Directly to Consumer Attention Buying with Airdrops

Another way companies in crypto get people’s attention is by sending them free money. 

There’s an NFT marketplace called LooksRare which is an OpenSea competitor and when they launched, they had a very interesting strategy for getting people’s attention. They essentially sent free money in the form of LOOKS tokens to everyone that had bought an NFT on Opensea in the past. This is a complete game-changer in the market of how we get human attention.

The closest equivalent we have to that currently is if things like when Coinbase gave $10 to everyone who scanned their QR code during the SuperBowl.

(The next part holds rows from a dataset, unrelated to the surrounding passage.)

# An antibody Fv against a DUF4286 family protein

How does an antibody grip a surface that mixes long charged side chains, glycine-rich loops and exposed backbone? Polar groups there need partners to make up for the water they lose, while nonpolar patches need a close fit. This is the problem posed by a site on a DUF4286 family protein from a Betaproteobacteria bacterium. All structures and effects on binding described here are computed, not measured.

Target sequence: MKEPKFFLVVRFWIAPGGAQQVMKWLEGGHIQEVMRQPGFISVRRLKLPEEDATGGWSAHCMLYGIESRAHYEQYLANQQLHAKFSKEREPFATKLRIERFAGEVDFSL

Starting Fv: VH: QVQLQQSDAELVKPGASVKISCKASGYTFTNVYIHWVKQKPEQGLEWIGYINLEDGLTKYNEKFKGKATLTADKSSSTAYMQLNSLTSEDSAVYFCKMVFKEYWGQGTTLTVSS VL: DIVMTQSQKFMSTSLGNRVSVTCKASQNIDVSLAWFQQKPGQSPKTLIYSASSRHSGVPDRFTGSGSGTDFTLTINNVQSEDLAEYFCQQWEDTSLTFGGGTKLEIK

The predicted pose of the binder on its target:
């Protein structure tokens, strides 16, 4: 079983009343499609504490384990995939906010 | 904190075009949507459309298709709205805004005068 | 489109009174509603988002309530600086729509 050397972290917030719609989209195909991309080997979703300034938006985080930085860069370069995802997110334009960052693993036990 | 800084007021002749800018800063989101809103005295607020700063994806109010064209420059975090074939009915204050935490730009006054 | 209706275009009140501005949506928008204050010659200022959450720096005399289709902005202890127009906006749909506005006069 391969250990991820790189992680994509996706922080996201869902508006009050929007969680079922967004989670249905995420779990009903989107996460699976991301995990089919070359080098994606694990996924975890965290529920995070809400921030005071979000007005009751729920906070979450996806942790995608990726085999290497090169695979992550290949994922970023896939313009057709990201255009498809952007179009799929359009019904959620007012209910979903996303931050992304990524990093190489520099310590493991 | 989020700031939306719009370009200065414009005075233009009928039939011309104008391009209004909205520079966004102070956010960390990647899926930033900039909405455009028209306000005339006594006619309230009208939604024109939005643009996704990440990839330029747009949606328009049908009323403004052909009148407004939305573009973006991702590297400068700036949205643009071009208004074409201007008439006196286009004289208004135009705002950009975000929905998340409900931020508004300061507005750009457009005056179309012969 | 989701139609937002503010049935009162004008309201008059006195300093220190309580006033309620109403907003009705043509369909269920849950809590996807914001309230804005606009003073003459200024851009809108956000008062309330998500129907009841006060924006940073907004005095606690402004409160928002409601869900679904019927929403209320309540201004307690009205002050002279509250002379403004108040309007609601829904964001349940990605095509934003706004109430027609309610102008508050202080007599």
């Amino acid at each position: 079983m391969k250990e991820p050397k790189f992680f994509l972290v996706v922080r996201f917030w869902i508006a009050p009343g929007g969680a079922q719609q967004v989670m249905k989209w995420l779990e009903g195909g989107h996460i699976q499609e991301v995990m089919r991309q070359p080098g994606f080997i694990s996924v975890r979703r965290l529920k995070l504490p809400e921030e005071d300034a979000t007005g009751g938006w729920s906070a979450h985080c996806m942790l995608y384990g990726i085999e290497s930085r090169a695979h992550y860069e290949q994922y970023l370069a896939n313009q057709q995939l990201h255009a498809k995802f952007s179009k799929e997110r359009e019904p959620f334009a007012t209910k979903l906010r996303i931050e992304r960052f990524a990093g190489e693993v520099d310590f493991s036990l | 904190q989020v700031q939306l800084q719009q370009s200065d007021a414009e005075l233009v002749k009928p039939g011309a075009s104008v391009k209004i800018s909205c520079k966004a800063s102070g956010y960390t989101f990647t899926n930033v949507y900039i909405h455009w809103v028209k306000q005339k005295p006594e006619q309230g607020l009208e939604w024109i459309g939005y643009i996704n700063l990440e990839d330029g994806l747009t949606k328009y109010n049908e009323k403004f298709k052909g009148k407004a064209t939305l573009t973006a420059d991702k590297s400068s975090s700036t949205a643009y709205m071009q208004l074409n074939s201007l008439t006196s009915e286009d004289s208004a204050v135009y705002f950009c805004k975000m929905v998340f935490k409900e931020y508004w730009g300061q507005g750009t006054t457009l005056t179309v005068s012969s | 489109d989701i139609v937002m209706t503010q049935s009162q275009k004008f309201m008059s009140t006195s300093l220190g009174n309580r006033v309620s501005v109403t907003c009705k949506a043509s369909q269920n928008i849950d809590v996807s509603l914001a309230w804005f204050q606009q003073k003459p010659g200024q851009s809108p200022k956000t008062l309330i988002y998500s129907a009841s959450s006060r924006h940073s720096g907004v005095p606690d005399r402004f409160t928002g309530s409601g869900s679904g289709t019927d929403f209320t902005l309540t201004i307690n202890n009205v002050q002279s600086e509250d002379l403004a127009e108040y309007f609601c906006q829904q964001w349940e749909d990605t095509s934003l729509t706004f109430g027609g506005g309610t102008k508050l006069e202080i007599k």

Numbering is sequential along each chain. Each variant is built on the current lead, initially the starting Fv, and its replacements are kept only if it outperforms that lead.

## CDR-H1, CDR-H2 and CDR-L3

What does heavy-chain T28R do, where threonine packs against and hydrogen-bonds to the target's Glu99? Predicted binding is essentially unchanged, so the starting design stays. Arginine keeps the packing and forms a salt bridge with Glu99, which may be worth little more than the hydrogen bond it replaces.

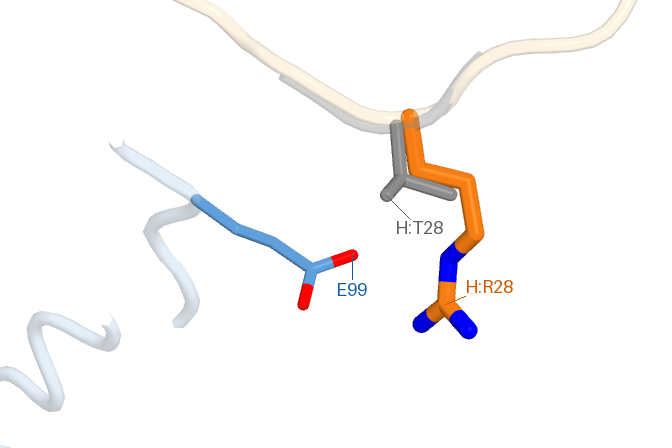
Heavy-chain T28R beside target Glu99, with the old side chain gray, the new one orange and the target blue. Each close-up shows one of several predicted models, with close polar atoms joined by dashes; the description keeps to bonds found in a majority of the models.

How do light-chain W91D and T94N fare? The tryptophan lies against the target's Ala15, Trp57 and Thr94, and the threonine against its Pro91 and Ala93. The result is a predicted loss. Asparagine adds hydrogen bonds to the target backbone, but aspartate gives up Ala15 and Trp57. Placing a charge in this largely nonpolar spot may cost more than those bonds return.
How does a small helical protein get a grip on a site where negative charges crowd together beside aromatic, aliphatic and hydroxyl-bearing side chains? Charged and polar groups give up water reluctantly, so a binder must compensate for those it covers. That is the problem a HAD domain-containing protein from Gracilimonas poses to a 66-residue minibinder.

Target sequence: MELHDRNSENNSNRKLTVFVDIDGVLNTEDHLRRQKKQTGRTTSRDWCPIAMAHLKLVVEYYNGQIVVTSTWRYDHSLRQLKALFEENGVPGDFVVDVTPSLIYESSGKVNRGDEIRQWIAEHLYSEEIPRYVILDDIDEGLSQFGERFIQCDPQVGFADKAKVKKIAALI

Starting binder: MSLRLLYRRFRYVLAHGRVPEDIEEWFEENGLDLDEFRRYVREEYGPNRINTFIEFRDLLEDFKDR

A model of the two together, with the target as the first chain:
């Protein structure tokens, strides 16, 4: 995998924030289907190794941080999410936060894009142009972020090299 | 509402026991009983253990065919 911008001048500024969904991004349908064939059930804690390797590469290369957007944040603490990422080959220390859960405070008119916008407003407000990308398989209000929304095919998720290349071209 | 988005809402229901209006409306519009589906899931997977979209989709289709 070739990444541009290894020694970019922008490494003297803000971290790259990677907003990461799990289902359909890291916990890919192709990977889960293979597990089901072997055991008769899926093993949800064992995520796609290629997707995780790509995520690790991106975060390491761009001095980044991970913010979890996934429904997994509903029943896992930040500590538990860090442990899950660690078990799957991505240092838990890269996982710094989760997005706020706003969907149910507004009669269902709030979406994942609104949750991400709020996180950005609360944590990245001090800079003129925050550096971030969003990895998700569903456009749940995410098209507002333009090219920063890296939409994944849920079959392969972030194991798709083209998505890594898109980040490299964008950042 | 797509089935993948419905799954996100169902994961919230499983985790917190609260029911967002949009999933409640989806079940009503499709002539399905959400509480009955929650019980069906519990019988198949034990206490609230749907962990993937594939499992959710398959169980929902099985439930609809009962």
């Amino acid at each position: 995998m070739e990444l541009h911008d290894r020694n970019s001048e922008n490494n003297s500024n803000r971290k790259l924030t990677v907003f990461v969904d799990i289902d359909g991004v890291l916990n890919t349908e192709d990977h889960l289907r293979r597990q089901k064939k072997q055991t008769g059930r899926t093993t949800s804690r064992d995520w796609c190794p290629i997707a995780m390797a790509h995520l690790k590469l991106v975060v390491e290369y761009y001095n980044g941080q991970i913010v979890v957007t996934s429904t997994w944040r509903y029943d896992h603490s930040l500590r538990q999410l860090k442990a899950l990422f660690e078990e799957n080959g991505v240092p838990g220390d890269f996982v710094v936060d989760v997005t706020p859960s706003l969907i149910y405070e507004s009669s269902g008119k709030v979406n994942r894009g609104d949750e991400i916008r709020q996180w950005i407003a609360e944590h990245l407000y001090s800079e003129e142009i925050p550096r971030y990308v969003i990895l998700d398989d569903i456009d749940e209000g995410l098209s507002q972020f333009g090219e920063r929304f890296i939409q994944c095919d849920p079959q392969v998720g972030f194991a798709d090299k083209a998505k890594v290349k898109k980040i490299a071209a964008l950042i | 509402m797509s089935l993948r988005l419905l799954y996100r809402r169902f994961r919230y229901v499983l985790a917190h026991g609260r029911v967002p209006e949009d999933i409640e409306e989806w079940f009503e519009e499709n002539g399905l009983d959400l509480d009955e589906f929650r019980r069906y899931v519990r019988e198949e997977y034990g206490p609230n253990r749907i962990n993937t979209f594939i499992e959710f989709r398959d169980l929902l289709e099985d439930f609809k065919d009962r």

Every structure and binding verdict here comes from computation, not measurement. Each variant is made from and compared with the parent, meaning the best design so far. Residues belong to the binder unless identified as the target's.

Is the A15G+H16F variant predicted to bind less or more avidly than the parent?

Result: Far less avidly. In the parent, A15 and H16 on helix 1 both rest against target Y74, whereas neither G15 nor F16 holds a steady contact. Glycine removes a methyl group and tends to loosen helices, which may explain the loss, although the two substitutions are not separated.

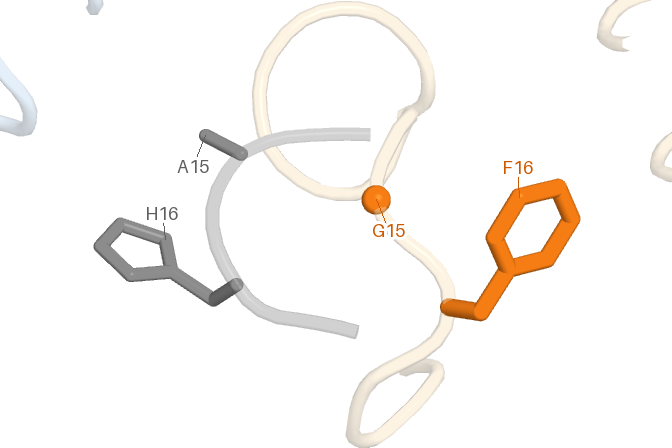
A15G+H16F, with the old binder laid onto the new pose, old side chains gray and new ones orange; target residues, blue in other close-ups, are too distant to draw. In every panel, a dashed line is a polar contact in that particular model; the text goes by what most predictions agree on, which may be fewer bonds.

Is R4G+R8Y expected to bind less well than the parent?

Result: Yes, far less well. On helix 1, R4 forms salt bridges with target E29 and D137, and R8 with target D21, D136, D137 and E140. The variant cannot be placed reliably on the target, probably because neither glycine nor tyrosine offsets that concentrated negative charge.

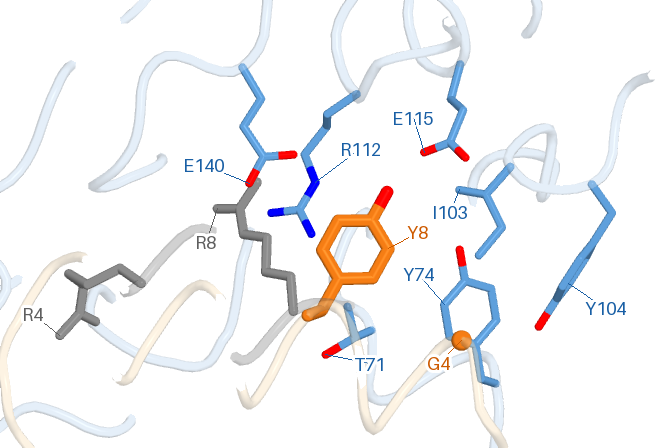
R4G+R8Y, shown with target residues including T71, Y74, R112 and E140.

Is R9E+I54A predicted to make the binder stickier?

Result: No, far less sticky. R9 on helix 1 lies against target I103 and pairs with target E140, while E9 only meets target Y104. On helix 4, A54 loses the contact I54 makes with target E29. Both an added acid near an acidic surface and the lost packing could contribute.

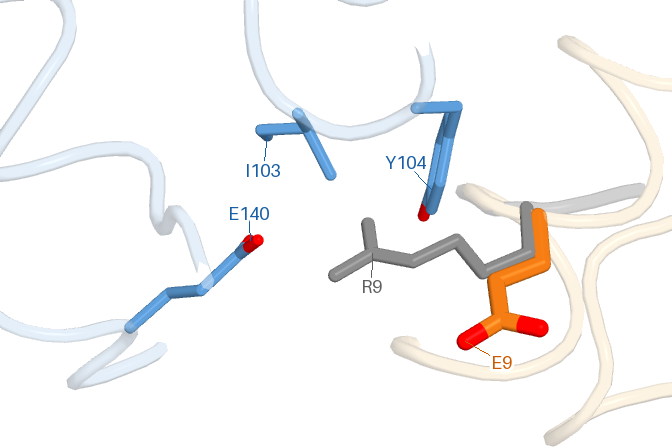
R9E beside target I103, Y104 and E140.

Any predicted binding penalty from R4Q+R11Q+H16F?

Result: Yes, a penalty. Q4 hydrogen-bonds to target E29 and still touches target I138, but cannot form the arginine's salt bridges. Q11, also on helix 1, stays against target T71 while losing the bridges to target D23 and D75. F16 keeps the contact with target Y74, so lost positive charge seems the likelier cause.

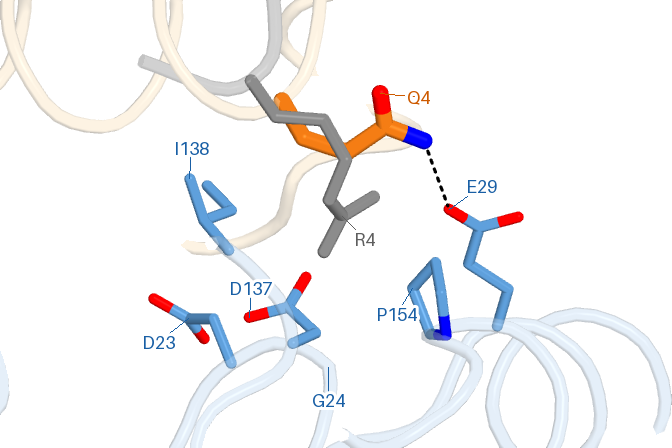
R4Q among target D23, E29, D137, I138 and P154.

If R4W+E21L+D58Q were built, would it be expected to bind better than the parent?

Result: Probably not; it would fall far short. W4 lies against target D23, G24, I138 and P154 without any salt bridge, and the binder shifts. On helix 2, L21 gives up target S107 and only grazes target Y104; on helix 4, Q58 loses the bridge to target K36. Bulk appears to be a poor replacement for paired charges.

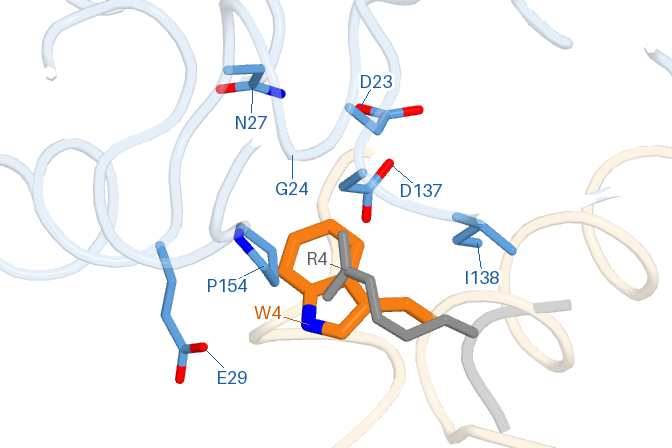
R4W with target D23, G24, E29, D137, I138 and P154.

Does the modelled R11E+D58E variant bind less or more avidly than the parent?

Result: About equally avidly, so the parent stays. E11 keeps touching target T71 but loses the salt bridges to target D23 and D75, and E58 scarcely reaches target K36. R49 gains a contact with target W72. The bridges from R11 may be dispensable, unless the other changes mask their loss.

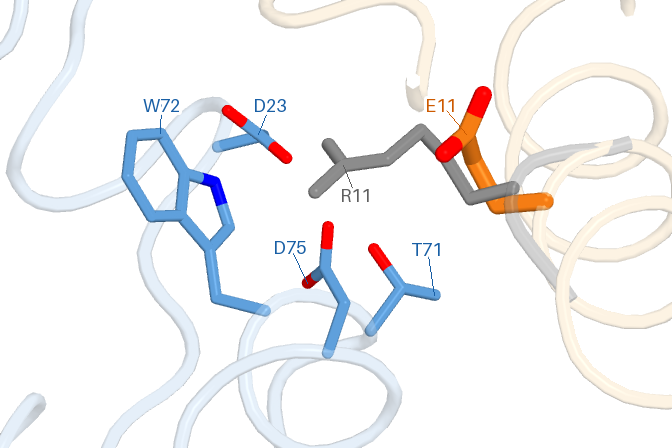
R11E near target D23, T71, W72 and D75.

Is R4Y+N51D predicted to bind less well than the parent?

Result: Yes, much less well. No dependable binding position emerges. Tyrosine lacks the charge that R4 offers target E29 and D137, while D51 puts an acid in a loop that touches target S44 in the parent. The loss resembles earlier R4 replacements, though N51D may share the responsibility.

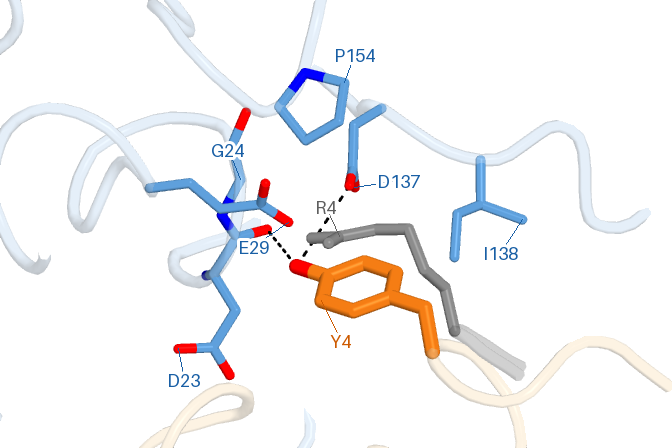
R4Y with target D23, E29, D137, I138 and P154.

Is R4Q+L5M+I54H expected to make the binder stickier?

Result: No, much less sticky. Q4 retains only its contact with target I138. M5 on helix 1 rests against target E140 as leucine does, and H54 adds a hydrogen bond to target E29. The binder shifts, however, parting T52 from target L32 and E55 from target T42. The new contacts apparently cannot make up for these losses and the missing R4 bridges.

But there are a couple of problems with that model. First, it’s permissioned, so you need to either pay a middleman in the form of a TV network, Google or Facebook to run the ads to reach your audience. The next problem is that this audience may not even be your target audience. While Google and Facebook ads can be very targeted, it’s still pretty hard to precisely target people based on purchase history. Finally, there’s usually some amount of friction required before they can use the incentive.

With crypto airdrops, it can be done in a completely permissionless, targeted and frictionless way. To put into context what this would look like in the physical world. Imagine if there was a new coffee shop called CoffeePlus that opened near your house. Imagine if when they launched they automatically sent a free $10 CoffePlus gift card to everyone who had bought a coffee at the neighbourhood Starbucks in the last year.

The ability to directly pay for the attention of the exact people you want to reach is going to have big implications for how companies acquire attention and how users allocate their attention. Thinking back to the article I mentioned earlier about how crypto is turning the internet into investment banking. I think that’s a very narrow way of looking at it. I think what crypto really does is arrange the internet into having better-aligned incentives.

Action Items

Here are some tangible action items if you found this stuff interesting.

  1. Download and use the Brave Browser. It’s actually a pretty cool browser and most of their users genuinely love it. Even if you don’t use any of the crypto creatures, it’s a good browser just by itself. Using the Brave Browser is also a good way to get a sneak peek into what I believe the future of the web will look like.

     
  2. Buy some Basic Attention Token. This is actually not financial advice and I own a small amount of BAT myself so I’m biased. But I think that the best way to incentivize yourself to learn about something is to get some skin in the game. Buy a very small amount, don’t think of it as you’re buying an investment, think of it as you’re buying a course to learn about crypto and assume it will go to zero. Treat it as an education expense.

     
  3. Perform an attention audit. This presentation was ostensibly about crypto. But really it was about human attention. I think our time and attention is the most valuable thing we have. As human attention becomes scarcer, the battle for it will become more intense and it’s important that we’re all very intentional about where we spend our time.

Conclusion

In the words of Benjamin Franklin, “Dost thou love life? Then do not squander time, for that is the stuff life is made of.”

Thank you for your time and attention. I hope it was worth it.